Diagnostic tests provide a definite diagnosis of Down syndrome and are recommended if the screening tests indicate an increased risk of Down syndrome. These tests are invasive and are associated with relatively increased risk to the foetus as they involve obtaining tissues of foetal origin for genetic testing to look for extra copy of chromosome 21 which is diagnostic of Down Syndrome. Identification of extra copy of chromosome 21 can be done either by conventional karyotyping, a procedure that allows visualization of all the chromosomes of a cell simultaneously thereby enumerating them and characterising copy number for chromosome 21 or by Fluorescence in situ hybridization (FISH) that uses small sequences of DNA tagged with a fluorescent dye specifically targeting chromosome 21 or using Polymerase chain reaction (PCR) for chromosome 21. Though FISH/ PCR are relatively rapid compared to conventional karyotyping, analysis of the foetal genome using both karyotyping and FISH or PCR is recommended.
Diagnostic tests for Down syndrome
According to Dr Gupta, the two most common diagnostic tests for Down syndrome are:
Amniocentesis: Amniocentesis is usually performed between 15-20 weeks of pregnancy. This test involves the ultrasound guided insertion of a thin long needle through the abdomen and into the uterus to collect a sample of the amniotic fluid, a procedure called amniocentesis. The amniotic fluid is a fluid that is present all around the foetus in the amniotic sac. Besides serving as a reservoir of fluid and a source of nutrients, proteins, electrolytes, immunoglobulins, and vitamins for the developing foetus it also contains cells of foetal origin called amniocytes. These amniocytes are collected during amniocentesis and cultured to obtain and analyse baby's chromosomes. In experienced hands the risk of foetal loss after amniocentesis is around 0.11 per cent.
Chorionic Villus Sampling (CVS): CVS can be performed as early as 10-13 weeks of gestation. This test is also performed under ultrasound guidance. It involves the insertion of a needle through the abdomen or cervix to collect a sample of the chorionic villi (tiny finger-like projections on the placenta). The chorionic villi contain cells from the baby that are cultured in sterile media and are used to analyze the baby's chromosomes. Just like for amniotic fluid, the CVS sample is subjected to conventional karyotyping and FISH/ PCR to confirm or refute the diagnosis of Down syndrome.
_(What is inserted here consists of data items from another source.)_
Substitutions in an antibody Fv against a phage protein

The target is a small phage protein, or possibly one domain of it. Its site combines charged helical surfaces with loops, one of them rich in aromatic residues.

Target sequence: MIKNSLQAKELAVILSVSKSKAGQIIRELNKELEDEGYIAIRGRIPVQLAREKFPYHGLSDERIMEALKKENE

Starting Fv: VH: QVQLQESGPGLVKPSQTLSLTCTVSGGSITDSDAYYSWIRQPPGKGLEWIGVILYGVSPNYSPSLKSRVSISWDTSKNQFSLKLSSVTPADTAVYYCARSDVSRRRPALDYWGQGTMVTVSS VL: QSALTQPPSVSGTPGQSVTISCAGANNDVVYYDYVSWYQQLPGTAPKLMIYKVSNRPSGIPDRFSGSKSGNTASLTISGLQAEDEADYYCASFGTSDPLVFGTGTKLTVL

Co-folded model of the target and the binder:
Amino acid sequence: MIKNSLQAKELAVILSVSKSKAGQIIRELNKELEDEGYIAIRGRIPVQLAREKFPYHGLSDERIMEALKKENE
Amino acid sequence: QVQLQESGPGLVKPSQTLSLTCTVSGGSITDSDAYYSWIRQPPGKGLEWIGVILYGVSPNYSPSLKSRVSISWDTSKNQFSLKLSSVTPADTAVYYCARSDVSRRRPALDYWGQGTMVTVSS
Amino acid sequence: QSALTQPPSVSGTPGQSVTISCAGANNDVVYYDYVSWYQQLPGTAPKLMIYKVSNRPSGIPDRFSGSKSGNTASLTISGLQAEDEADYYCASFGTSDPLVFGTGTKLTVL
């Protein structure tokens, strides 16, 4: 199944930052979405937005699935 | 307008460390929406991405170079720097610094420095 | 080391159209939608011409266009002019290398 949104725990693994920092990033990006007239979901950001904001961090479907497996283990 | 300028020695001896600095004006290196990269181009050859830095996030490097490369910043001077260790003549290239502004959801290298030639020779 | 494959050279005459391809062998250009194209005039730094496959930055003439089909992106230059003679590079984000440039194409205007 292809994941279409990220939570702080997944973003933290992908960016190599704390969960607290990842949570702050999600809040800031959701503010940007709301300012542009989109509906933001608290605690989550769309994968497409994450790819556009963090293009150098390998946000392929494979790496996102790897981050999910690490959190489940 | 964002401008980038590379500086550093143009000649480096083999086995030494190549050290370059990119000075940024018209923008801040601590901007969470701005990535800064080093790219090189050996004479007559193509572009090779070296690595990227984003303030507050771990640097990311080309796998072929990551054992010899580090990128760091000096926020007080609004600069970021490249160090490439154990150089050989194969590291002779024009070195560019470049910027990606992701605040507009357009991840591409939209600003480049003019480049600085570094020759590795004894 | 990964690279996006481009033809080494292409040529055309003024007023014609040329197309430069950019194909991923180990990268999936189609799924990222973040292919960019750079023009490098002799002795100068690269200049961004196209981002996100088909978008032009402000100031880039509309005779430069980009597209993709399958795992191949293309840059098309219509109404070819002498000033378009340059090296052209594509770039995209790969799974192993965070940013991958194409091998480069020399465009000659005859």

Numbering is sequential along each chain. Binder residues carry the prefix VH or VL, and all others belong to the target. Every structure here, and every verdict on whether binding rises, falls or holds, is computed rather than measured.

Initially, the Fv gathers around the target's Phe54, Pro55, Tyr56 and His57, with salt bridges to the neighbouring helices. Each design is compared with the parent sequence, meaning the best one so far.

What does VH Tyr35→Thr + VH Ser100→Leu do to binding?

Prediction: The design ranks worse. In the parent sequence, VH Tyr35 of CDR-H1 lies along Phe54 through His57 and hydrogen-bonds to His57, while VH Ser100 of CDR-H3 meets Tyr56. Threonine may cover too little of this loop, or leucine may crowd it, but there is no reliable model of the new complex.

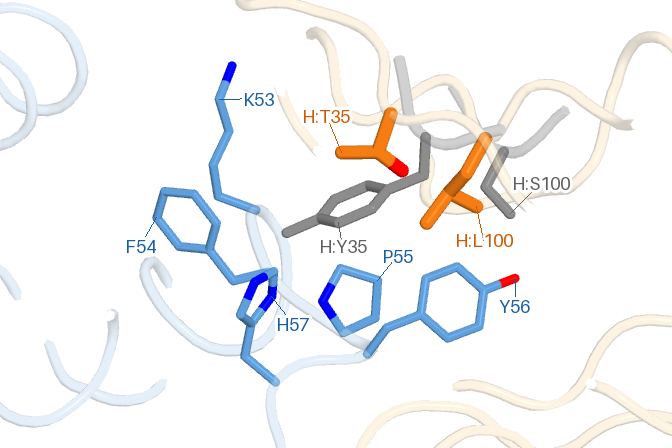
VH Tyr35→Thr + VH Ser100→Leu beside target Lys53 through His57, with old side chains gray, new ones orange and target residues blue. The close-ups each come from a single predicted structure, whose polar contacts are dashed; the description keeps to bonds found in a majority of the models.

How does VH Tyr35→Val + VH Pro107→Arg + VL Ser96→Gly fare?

Being invasive, studies indicate a total foetal loss of 0.7 percent within 14 days using a transabdominal approach, 1.3 percent within 30 days, and 2 percent for loss anytime during pregnancy.
Dr Gupta says, "Screening tests carry absolutely no risk to foetal loss and can help identify risk of Down syndrome in an ongoing pregnancy, while diagnostic tests can provide a definite diagnosis. Non-Invasive Prenatal Testing (NIPT) is a relatively new test that is very safe with high sensitivity for risk of Down syndrome as well as other aneuploidies from a simple blood test."
All female during their ante-natal check-up should be offered screening tests for aneuploidy screening and it is important for couples to discuss the risks and benefits of these tests with their healthcare providers, he concludes.